--- Prompt ---
Without including any pictures, give back all of the data exactly.

--- Data to use ---
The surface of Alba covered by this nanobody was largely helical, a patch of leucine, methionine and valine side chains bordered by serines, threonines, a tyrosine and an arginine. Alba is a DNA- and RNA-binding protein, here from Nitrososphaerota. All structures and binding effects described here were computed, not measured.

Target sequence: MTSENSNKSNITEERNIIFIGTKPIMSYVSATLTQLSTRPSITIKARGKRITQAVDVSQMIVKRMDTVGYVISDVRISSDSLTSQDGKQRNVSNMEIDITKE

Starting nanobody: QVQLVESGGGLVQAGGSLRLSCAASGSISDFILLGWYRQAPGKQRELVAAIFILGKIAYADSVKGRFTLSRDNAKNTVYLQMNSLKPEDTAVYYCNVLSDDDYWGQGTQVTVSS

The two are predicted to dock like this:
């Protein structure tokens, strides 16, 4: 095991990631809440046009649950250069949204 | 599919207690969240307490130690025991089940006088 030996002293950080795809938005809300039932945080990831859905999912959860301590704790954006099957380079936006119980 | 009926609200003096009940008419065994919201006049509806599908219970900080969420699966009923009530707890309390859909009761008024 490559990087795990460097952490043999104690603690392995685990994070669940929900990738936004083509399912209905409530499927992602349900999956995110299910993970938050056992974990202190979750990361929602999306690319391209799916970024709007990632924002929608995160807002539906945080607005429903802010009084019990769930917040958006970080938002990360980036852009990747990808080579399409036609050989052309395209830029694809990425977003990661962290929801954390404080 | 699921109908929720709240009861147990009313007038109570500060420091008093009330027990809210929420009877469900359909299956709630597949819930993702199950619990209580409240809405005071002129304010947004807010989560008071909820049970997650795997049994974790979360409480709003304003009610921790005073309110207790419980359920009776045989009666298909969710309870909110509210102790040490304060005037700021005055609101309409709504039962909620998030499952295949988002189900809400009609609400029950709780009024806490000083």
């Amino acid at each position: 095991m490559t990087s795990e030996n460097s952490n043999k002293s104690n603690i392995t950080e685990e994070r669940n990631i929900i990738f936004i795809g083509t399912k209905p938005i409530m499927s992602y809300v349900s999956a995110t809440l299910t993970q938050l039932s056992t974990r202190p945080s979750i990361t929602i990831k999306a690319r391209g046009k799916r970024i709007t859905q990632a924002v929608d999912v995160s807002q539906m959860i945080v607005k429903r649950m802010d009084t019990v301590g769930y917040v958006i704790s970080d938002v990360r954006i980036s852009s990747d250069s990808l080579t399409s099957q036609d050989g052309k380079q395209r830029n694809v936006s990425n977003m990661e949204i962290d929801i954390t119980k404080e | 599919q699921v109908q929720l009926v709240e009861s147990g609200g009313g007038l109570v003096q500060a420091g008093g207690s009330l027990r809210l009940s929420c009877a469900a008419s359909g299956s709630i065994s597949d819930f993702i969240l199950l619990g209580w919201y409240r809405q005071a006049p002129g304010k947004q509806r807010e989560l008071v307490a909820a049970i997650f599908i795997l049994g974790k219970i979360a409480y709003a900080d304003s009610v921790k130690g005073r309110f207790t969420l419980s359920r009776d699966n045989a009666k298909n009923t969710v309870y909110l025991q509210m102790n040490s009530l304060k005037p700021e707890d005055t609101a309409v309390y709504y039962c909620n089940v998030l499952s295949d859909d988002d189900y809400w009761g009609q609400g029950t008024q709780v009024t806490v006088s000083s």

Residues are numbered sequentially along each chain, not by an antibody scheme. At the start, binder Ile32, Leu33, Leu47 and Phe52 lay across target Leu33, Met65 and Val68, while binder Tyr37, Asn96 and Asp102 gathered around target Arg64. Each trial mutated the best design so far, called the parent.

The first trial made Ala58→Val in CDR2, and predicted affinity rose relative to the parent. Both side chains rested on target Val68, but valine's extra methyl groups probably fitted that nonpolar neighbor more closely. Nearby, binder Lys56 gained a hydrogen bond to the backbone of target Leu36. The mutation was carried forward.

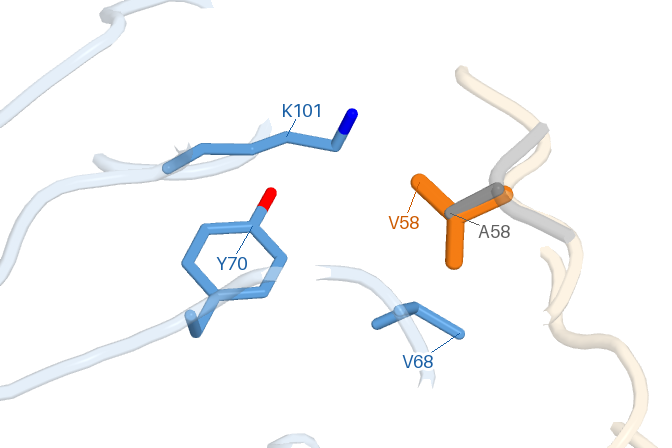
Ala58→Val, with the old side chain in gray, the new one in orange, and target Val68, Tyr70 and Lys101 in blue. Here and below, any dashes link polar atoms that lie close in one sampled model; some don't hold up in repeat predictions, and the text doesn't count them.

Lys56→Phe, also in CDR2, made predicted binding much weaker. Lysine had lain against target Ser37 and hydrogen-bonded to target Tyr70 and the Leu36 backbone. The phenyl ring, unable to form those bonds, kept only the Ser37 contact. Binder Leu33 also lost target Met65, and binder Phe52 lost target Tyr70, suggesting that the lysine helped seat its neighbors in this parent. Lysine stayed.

--- Written solution ---
The surface of Alba covered by this nanobody was largely helical, a patch of leucine, methionine and valine side chains bordered by serines, threonines, a tyrosine and an arginine. Alba is a DNA- and RNA-binding protein, here from Nitrososphaerota. All structures and binding effects described here were computed, not measured.

Target sequence: MTSENSNKSNITEERNIIFIGTKPIMSYVSATLTQLSTRPSITIKARGKRITQAVDVSQMIVKRMDTVGYVISDVRISSDSLTSQDGKQRNVSNMEIDITKE

Starting nanobody: QVQLVESGGGLVQAGGSLRLSCAASGSISDFILLGWYRQAPGKQRELVAAIFILGKIAYADSVKGRFTLSRDNAKNTVYLQMNSLKPEDTAVYYCNVLSDDDYWGQGTQVTVSS

The two are predicted to dock like this:
């Protein structure tokens, strides 16, 4: 095991990631809440046009649950250069949204 | 599919207690969240307490130690025991089940006088 030996002293950080795809938005809300039932945080990831859905999912959860301590704790954006099957380079936006119980 | 009926609200003096009940008419065994919201006049509806599908219970900080969420699966009923009530707890309390859909009761008024 490559990087795990460097952490043999104690603690392995685990994070669940929900990738936004083509399912209905409530499927992602349900999956995110299910993970938050056992974990202190979750990361929602999306690319391209799916970024709007990632924002929608995160807002539906945080607005429903802010009084019990769930917040958006970080938002990360980036852009990747990808080579399409036609050989052309395209830029694809990425977003990661962290929801954390404080 | 699921109908929720709240009861147990009313007038109570500060420091008093009330027990809210929420009877469900359909299956709630597949819930993702199950619990209580409240809405005071002129304010947004807010989560008071909820049970997650795997049994974790979360409480709003304003009610921790005073309110207790419980359920009776045989009666298909969710309870909110509210102790040490304060005037700021005055609101309409709504039962909620998030499952295949988002189900809400009609609400029950709780009024806490000083």
């Amino acid at each position: 095991m490559t990087s795990e030996n460097s952490n043999k002293s104690n603690i392995t950080e685990e994070r669940n990631i929900i990738f936004i795809g083509t399912k209905p938005i409530m499927s992602y809300v349900s999956a995110t809440l299910t993970q938050l039932s056992t974990r202190p945080s979750i990361t929602i990831k999306a690319r391209g046009k799916r970024i709007t859905q990632a924002v929608d999912v995160s807002q539906m959860i945080v607005k429903r649950m802010d009084t019990v301590g769930y917040v958006i704790s970080d938002v990360r954006i980036s852009s990747d250069s990808l080579t399409s099957q036609d050989g052309k380079q395209r830029n694809v936006s990425n977003m990661e949204i962290d929801i954390t119980k404080e | 599919q699921v109908q929720l009926v709240e009861s147990g609200g009313g007038l109570v003096q500060a420091g008093g207690s009330l027990r809210l009940s929420c009877a469900a008419s359909g299956s709630i065994s597949d819930f993702i969240l199950l619990g209580w919201y409240r809405q005071a006049p002129g304010k947004q509806r807010e989560l008071v307490a909820a049970i997650f599908i795997l049994g974790k219970i979360a409480y709003a900080d304003s009610v921790k130690g005073r309110f207790t969420l419980s359920r009776d699966n045989a009666k298909n009923t969710v309870y909110l025991q509210m102790n040490s009530l304060k005037p700021e707890d005055t609101a309409v309390y709504y039962c909620n089940v998030l499952s295949d859909d988002d189900y809400w009761g009609q609400g029950t008024q709780v009024t806490v006088s000083s």

Residues are numbered sequentially along each chain, not by an antibody scheme. At the start, binder Ile32, Leu33, Leu47 and Phe52 lay across target Leu33, Met65 and Val68, while binder Tyr37, Asn96 and Asp102 gathered around target Arg64. Each trial mutated the best design so far, called the parent.

The first trial made Ala58→Val in CDR2, and predicted affinity rose relative to the parent. Both side chains rested on target Val68, but valine's extra methyl groups probably fitted that nonpolar neighbor more closely. Nearby, binder Lys56 gained a hydrogen bond to the backbone of target Leu36. The mutation was carried forward.

Ala58→Val, with the old side chain in gray, the new one in orange, and target Val68, Tyr70 and Lys101 in blue. Here and below, any dashes link polar atoms that lie close in one sampled model; some don't hold up in repeat predictions, and the text doesn't count them.

Lys56→Phe, also in CDR2, made predicted binding much weaker. Lysine had lain against target Ser37 and hydrogen-bonded to target Tyr70 and the Leu36 backbone. The phenyl ring, unable to form those bonds, kept only the Ser37 contact. Binder Leu33 also lost target Met65, and binder Phe52 lost target Tyr70, suggesting that the lysine helped seat its neighbors in this parent. Lysine stayed.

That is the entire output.